Вне стен университета Лермонтов точно так же чуждался нас. Он посещал великолепные балы тогдашнего Московского благородного собрания, являлся на них изысканно одетым, в обществе прекрасных светских барышень, к коим относился так же фамильярно, как к почтенным влиятельным лицам во фраках со звездами или ключами назади, прохаживавшимся с ним по залам. При встрече с нами он делал вид, будто не знает нас; не похоже было, что мы с ним были в одном университете, факультете и на одном и том же курсе. Наконец мы совершенно отвернулись от Лермонтова и перестали им заниматься».
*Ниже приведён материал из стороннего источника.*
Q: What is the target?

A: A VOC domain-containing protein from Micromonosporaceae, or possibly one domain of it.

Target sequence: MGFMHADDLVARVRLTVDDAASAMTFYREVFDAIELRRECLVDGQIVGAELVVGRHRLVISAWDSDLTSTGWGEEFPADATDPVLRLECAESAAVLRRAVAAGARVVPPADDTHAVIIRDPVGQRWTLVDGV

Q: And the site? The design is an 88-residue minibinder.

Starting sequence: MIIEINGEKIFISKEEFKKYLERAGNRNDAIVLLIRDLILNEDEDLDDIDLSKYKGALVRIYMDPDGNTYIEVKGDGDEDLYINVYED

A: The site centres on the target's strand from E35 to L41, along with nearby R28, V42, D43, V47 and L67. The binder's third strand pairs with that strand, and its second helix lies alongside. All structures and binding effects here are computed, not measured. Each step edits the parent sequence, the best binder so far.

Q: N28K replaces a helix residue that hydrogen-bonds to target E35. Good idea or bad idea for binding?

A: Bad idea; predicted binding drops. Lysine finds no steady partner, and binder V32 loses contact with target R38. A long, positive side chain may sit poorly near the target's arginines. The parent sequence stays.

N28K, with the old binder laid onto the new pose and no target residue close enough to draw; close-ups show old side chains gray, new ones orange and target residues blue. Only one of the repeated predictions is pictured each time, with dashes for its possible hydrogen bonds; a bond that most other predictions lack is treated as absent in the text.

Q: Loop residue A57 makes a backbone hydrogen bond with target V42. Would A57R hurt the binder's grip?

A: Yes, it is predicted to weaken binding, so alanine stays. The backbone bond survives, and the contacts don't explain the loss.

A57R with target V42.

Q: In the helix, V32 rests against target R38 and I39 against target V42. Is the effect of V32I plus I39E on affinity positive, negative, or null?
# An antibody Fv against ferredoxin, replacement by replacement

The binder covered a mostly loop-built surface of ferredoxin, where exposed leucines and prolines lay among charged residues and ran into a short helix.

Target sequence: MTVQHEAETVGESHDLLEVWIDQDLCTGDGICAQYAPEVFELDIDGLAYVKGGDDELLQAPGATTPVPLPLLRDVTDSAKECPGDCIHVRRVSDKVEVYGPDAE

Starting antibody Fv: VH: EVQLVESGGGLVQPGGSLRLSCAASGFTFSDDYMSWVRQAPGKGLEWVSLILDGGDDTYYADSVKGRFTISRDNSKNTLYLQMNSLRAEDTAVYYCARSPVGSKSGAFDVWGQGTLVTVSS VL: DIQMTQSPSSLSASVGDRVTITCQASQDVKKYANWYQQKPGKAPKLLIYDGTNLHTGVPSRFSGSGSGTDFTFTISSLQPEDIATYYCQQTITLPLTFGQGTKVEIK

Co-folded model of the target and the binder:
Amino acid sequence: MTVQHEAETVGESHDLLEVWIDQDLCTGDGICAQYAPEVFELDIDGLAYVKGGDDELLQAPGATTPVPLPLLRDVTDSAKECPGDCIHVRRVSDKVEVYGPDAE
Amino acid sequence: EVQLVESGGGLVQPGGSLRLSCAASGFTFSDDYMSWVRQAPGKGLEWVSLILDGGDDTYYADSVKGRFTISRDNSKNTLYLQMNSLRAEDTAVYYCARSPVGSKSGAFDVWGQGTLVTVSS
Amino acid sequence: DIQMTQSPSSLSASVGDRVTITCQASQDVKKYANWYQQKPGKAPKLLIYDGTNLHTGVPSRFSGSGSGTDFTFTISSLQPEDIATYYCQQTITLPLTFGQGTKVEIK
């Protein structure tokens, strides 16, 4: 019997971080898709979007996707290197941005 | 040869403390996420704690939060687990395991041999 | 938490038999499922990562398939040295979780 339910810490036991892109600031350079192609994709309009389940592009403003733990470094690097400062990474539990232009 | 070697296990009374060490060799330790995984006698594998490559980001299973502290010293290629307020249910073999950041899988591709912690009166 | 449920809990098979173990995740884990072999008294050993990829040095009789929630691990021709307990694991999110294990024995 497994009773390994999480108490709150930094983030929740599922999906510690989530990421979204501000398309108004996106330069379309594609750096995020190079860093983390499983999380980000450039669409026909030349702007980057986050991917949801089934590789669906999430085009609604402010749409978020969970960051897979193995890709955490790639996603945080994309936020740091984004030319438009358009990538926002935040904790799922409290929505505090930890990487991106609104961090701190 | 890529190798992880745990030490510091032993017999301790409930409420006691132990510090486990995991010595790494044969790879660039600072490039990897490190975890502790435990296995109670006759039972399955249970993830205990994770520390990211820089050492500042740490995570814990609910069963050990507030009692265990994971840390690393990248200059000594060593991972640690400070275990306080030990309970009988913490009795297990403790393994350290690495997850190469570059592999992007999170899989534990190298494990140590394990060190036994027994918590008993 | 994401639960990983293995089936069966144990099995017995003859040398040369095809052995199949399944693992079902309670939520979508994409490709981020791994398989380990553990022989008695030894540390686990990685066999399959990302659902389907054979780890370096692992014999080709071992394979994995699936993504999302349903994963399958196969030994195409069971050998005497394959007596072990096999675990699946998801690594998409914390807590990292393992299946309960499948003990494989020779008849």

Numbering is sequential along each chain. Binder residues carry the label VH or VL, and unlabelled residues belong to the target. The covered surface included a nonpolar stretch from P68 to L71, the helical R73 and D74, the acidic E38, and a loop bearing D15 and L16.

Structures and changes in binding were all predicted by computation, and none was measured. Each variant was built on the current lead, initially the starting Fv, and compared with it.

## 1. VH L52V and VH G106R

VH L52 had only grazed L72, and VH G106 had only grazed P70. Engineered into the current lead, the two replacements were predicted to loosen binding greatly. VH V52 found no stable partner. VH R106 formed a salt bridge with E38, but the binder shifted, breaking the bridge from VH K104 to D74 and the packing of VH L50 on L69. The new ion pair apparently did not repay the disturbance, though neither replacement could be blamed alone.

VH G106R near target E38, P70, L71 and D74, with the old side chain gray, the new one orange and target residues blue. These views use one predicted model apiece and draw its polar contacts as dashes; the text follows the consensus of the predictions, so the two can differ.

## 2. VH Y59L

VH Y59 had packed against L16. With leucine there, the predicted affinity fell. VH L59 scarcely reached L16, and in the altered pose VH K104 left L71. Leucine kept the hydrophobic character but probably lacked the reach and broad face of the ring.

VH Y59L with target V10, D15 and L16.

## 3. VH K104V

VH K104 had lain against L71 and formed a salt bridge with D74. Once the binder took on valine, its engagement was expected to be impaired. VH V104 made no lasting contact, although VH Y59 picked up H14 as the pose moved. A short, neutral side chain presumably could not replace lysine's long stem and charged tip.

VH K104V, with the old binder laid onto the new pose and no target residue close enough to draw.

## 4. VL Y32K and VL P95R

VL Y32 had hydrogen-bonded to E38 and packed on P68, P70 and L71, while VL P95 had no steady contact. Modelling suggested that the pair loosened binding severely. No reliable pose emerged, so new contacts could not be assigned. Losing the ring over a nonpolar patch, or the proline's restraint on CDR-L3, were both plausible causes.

Но замечательно, что, при всем отчуждении Лермонтова от товарищей, каждый раз, как только затевалась какая-нибудь общая история или скандал, он приставал к массе, какая бы опасность ни угрожала ему. Так, он принял участие в известной «маловской истории». Профессор Малов, читавший историю римского законодательства или теорию уголовного права, вывел студентов из терпения своею грубостью и придирчивостью, и они решились сделать ему скандал; собрались с этой целью в его аудиторию целою массою со всех факультетов и, когда он начал читать, вскочили на лавки, — раздались свистки, шиканье, крики: «вон его, вон!..» Затем студенты провожали его по коридору, по лестнице, по университетскому двору и вышли даже за ним на улицу. Дело, таким образом, получило серьезный характер. Можно было ожидать строгих кар вроде отдачи в солдаты или отдаленных ссылок, и особенно грозила опасность тем из участников, которые принадлежали к другим факультетам. В этом числе был и Лермонтов. Чувствуя над собою грозу, он, сидя поздно вечером у своего товарища Поливанова, написал ему следующие стихи:
Послушай, вспомни обо мне,
Когда, законом осужденный,
В чужой я буду стороне —
Изгнанник мрачный и презренный.
И будешь ты когда-нибудь
Один, в бессонный час полночи,
Сидеть с свечой и… тайно грудь
Вздохнет и вдруг заплачут очи,
И молвишь ты: когда-то он
Здесь, в это самое мгновенье,
Сидел, тоскою удручен,
И ждал судьбы своей решенье.
Но гроза миновала. Университетское начальство, боясь назначения особой следственной комиссии и придания делу преувеличенного значения, отчего могли возникнуть неприятности и для него, поспешило само подвергнуть наказанию некоторых из студентов и по возможности уменьшить вину их. Сам Малов был сделан ответственным за беспорядок и в тот же год получил увольнение. Из студентов лишь некоторые (например, Герцен) были приговорены к заключению в карцер, Лермонтова же ректор Двигубский, избегавший затрагивать студентов с влиятельной родней, не подвергнул взысканию. Он был лишь оставлен на замечании.
Но Лермонтов не замедлил подтвердить составленное о нем дурное мнение. Тот высокомерно-презрительный тон, с которым относился к товарищам, он не замедлил перенести и на профессоров, чему, впрочем, давало повод низкое состояние уровня преподавания в Московском университете того времени. Надо заметить при этом, что первый год пребывания Лермонтова в университете прошел даром, так как по случаю холеры университет был закрыт и экзаменов в нем не было. Но на второй год уже на рождественских репетициях началось у Лермонтова столкновение с профессорами.